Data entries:

=== Begin Enclosure ===

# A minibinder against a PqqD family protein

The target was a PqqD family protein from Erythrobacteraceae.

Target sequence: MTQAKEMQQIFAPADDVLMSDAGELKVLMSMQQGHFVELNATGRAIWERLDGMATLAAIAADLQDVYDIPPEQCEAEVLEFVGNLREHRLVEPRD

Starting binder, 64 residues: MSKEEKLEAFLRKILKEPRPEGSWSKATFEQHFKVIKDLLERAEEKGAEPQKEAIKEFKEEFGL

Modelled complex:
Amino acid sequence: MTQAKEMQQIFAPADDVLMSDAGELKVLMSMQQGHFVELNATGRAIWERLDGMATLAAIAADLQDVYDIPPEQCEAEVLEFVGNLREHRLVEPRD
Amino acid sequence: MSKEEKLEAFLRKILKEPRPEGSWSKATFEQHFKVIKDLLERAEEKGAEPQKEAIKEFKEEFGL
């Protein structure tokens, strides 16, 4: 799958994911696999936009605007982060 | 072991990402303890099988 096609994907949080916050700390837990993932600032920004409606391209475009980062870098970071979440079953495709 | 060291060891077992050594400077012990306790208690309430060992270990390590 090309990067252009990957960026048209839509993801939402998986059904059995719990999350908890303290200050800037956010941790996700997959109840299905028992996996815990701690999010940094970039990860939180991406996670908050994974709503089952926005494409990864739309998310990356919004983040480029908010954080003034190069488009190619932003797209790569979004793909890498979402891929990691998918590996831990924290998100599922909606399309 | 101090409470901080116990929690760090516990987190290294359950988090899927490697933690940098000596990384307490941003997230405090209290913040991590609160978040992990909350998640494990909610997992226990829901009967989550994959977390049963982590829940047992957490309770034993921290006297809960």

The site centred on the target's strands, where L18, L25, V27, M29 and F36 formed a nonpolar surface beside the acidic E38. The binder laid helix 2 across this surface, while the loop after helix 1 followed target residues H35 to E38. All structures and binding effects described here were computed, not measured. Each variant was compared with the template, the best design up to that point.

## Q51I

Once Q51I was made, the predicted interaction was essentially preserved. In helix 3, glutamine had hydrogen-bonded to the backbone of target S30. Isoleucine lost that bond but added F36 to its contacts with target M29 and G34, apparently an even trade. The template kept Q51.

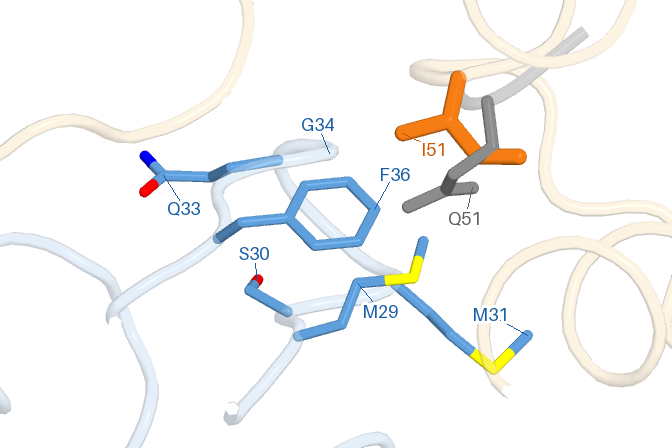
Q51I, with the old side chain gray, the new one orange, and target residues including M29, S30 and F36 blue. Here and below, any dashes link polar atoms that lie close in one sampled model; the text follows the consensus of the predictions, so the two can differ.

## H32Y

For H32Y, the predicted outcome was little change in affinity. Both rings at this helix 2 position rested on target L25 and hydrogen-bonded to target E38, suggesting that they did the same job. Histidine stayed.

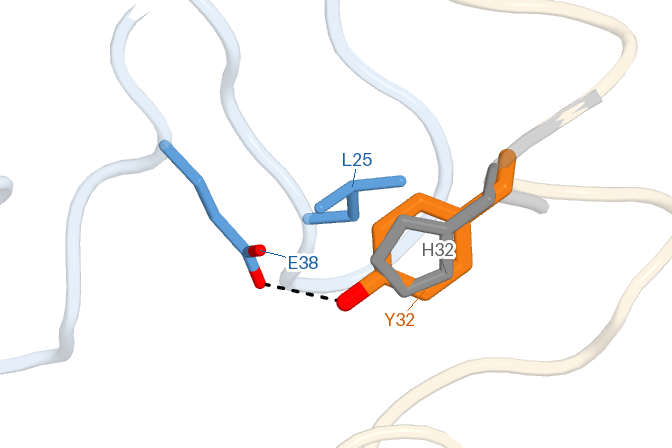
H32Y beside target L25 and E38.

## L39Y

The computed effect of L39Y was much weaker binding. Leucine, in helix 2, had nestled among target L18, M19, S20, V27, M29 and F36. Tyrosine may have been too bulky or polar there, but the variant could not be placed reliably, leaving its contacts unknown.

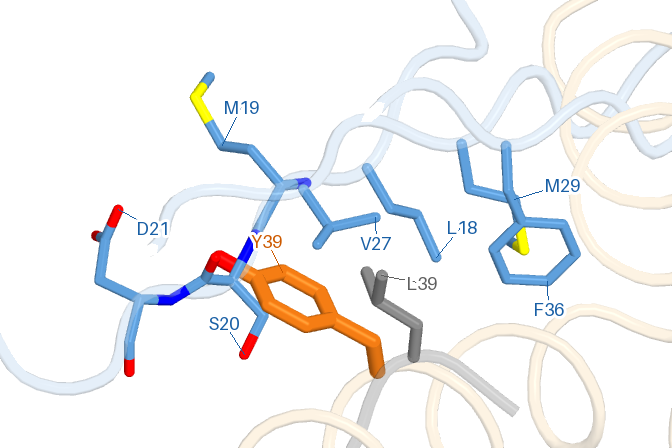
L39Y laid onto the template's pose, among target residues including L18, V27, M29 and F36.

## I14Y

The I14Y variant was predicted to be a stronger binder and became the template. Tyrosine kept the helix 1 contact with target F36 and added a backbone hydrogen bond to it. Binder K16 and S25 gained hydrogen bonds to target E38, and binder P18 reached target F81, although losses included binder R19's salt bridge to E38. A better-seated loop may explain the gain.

=== End Enclosure ===
=== Begin Enclosure ===

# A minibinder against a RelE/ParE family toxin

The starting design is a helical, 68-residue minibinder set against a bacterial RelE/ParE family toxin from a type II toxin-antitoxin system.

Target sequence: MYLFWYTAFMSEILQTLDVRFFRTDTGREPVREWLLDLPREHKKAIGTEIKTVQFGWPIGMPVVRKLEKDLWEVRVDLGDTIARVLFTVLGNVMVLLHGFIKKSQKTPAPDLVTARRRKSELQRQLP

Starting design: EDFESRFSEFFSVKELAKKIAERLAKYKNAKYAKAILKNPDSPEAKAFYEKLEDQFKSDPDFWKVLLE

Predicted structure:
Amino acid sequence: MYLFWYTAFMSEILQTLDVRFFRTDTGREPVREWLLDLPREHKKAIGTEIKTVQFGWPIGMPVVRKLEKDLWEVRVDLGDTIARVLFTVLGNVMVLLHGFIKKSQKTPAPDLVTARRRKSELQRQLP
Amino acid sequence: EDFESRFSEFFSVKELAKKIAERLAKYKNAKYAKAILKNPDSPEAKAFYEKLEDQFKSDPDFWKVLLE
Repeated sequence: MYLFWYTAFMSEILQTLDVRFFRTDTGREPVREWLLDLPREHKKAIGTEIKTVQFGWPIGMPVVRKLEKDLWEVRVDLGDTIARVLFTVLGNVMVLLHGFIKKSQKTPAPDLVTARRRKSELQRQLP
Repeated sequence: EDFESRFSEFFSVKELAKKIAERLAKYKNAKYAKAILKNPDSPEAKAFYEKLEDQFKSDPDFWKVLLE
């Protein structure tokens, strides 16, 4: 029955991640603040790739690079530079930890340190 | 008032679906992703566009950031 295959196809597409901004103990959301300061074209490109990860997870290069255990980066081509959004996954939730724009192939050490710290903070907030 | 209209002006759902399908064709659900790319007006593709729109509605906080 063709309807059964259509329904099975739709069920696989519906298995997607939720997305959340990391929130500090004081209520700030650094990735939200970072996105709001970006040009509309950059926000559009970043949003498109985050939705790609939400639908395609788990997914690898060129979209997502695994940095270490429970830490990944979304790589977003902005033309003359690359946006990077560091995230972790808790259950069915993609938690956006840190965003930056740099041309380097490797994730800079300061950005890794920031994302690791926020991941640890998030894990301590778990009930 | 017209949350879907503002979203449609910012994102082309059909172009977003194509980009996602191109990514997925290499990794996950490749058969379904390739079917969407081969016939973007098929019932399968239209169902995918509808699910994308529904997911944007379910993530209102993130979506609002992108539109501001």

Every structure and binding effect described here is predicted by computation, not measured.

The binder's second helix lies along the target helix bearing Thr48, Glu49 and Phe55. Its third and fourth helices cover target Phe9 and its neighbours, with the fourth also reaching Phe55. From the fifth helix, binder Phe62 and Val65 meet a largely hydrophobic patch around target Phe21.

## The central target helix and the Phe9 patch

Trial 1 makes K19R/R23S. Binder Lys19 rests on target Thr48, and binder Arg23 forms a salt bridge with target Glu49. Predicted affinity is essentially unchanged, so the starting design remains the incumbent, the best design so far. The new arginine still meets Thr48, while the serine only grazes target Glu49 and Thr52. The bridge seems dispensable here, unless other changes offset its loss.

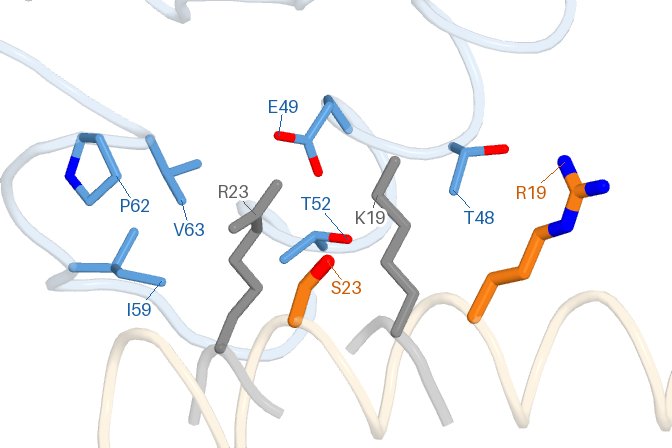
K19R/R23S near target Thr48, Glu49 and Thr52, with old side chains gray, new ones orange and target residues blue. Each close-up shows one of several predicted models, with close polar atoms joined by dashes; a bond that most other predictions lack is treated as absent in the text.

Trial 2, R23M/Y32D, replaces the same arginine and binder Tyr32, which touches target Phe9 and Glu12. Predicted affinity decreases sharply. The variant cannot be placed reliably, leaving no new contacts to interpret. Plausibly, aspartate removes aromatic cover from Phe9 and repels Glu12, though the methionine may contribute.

=== End Enclosure ===

Exercise objective :: The lines above that hold the word "MYLFWYTAFMSEILQTLDVRFFRTDTGREPVREWLLDLPREHKKAIGTEIKTVQFGWPIGMPVVRKLEKDLWEVRVDLGDTIARVLFTVLGNVMVLLHGFIKKSQKTPAPDLVTARRRKSELQRQLP" are the ones to copy.

Output of the task ::
Target sequence: MYLFWYTAFMSEILQTLDVRFFRTDTGREPVREWLLDLPREHKKAIGTEIKTVQFGWPIGMPVVRKLEKDLWEVRVDLGDTIARVLFTVLGNVMVLLHGFIKKSQKTPAPDLVTARRRKSELQRQLP
Amino acid sequence: MYLFWYTAFMSEILQTLDVRFFRTDTGREPVREWLLDLPREHKKAIGTEIKTVQFGWPIGMPVVRKLEKDLWEVRVDLGDTIARVLFTVLGNVMVLLHGFIKKSQKTPAPDLVTARRRKSELQRQLP
Repeated sequence: MYLFWYTAFMSEILQTLDVRFFRTDTGREPVREWLLDLPREHKKAIGTEIKTVQFGWPIGMPVVRKLEKDLWEVRVDLGDTIARVLFTVLGNVMVLLHGFIKKSQKTPAPDLVTARRRKSELQRQLP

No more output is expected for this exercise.